I was wondering if there are any other English/UK ex pats out there?
I am cool with my own company but since my stroke sometimes I can become lonely. All stroke specific support groups are, obviously, in the native language to the country I now live in. I have found the second language uses up so much limited brain power. I can understand most of what is being said but my brain just cannot not cope with switching to talking it. My neurologist and doctors speak English and they get why I need it. However, some care givers don’t and it becomes a problem.
The stroke community groups, as I said will be in a foreign language and living in a rural small town there are no options. Support material is all in non English, so I find it all overwhelming to wade through.
It is me and my really supportive husband that have navigated a course for ourselves in it all. Generally, we are doing well. However, I have lost my independence - I’m no longer able to drive (which I loved to go and explore places) due to how quickly and unpredictable my brain reacts to processing movement.

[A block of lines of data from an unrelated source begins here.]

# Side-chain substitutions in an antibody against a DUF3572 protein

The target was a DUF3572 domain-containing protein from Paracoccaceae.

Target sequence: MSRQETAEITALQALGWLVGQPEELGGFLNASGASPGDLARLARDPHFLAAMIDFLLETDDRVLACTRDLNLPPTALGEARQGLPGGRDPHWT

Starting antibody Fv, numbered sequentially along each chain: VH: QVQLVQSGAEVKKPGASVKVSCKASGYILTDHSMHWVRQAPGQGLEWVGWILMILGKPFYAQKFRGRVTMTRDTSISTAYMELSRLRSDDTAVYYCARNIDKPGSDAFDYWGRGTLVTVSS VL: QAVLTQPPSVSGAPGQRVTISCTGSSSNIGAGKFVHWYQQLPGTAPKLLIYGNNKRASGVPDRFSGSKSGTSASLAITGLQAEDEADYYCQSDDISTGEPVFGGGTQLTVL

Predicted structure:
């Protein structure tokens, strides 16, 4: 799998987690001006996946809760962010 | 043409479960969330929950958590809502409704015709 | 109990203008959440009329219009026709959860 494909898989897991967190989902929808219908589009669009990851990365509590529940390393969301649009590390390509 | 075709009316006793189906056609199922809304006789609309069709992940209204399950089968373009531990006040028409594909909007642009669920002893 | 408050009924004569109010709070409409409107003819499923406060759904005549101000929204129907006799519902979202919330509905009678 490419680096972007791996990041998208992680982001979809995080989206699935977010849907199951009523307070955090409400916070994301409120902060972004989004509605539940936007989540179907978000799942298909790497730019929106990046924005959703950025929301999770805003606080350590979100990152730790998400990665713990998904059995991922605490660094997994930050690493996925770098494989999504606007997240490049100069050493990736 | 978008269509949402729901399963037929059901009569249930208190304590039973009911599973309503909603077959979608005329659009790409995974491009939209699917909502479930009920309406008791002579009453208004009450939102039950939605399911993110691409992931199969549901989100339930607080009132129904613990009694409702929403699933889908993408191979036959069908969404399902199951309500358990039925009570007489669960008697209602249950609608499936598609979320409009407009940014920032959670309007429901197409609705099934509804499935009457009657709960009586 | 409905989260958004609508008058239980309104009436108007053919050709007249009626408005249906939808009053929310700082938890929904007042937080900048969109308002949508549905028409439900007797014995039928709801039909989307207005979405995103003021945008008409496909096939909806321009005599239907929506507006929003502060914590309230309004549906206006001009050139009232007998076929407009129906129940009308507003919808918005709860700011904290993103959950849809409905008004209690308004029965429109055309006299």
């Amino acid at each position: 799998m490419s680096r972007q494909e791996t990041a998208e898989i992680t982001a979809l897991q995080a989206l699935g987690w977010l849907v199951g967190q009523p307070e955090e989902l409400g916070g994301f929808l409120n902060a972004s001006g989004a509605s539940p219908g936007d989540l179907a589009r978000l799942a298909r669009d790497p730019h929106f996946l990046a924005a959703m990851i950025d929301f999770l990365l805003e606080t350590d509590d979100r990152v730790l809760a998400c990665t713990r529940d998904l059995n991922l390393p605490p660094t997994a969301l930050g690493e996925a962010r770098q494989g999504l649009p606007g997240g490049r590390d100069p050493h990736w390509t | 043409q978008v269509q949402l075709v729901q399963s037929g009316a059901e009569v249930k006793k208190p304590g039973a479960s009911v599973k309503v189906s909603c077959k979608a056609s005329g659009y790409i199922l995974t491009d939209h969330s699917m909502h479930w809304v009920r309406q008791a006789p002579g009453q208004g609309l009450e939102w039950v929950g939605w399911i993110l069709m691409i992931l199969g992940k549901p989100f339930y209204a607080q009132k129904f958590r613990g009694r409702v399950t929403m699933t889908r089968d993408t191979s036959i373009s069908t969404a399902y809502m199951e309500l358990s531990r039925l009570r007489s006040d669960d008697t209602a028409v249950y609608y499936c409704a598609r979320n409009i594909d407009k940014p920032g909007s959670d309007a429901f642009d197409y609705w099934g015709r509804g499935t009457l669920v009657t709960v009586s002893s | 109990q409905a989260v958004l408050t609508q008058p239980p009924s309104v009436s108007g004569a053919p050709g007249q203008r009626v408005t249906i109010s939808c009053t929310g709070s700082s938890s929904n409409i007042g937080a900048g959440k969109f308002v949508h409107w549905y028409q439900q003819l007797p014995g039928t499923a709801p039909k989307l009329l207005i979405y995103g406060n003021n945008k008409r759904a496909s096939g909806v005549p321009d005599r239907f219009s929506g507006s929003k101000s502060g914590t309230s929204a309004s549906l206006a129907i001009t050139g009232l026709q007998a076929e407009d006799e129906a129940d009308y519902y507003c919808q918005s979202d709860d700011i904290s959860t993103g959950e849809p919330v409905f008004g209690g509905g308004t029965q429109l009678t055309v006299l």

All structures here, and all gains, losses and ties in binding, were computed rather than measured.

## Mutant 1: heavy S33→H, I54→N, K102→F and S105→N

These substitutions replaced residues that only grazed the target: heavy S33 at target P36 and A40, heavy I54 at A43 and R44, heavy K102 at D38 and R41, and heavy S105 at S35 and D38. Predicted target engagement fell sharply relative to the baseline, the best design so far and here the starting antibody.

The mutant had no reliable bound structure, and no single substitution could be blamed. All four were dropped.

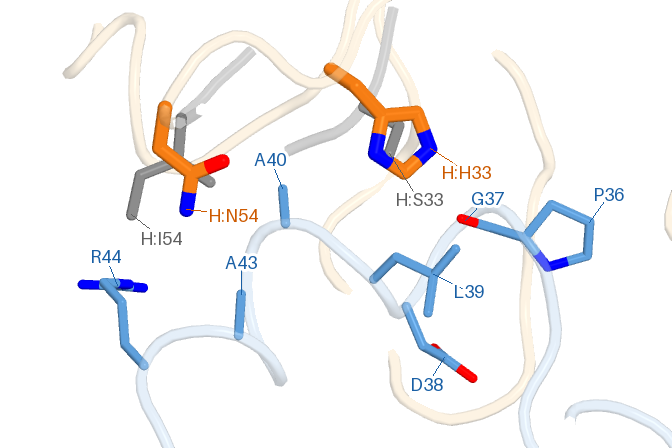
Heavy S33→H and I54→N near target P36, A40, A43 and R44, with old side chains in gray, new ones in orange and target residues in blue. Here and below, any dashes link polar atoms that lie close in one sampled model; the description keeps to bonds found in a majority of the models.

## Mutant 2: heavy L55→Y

Both the stroke and status migrainosus leaves me really sensitive to sounds, motions and light. I have special glasses and noise protectors but this really cancels out most social activity places. This isn’t a pity party, honestly, it is the way it is and I have accepted it.
It has all had a real knock to my confidence as everything has to be considered in every instance. As my husband knows my symptoms so well, he is really the only one I feel really safe to go anywhere with - even the supermarket is an onslaught to my over sensitive senses!
I am grateful that to look at me you would never know anything has happened or that there is deficits, but that in itself is a double edged sword! Add in a language barrier in a country where personal space is not a thing and people are always in a rush, I feel very vulnerable as I need time and when people get too close and move to fast, my brain reacts!
This has turned into a bit of a word vomit, hasn’t it?! I guess, what I would like to know is if there is anyone else who has a language and cultural difference to navigate on top of learning to live with the challenges a stroke presents?
I miss having the opportunity to just speak my language, freely, without considering if the recipient understands me and having company that understands what it is like to have a stroke.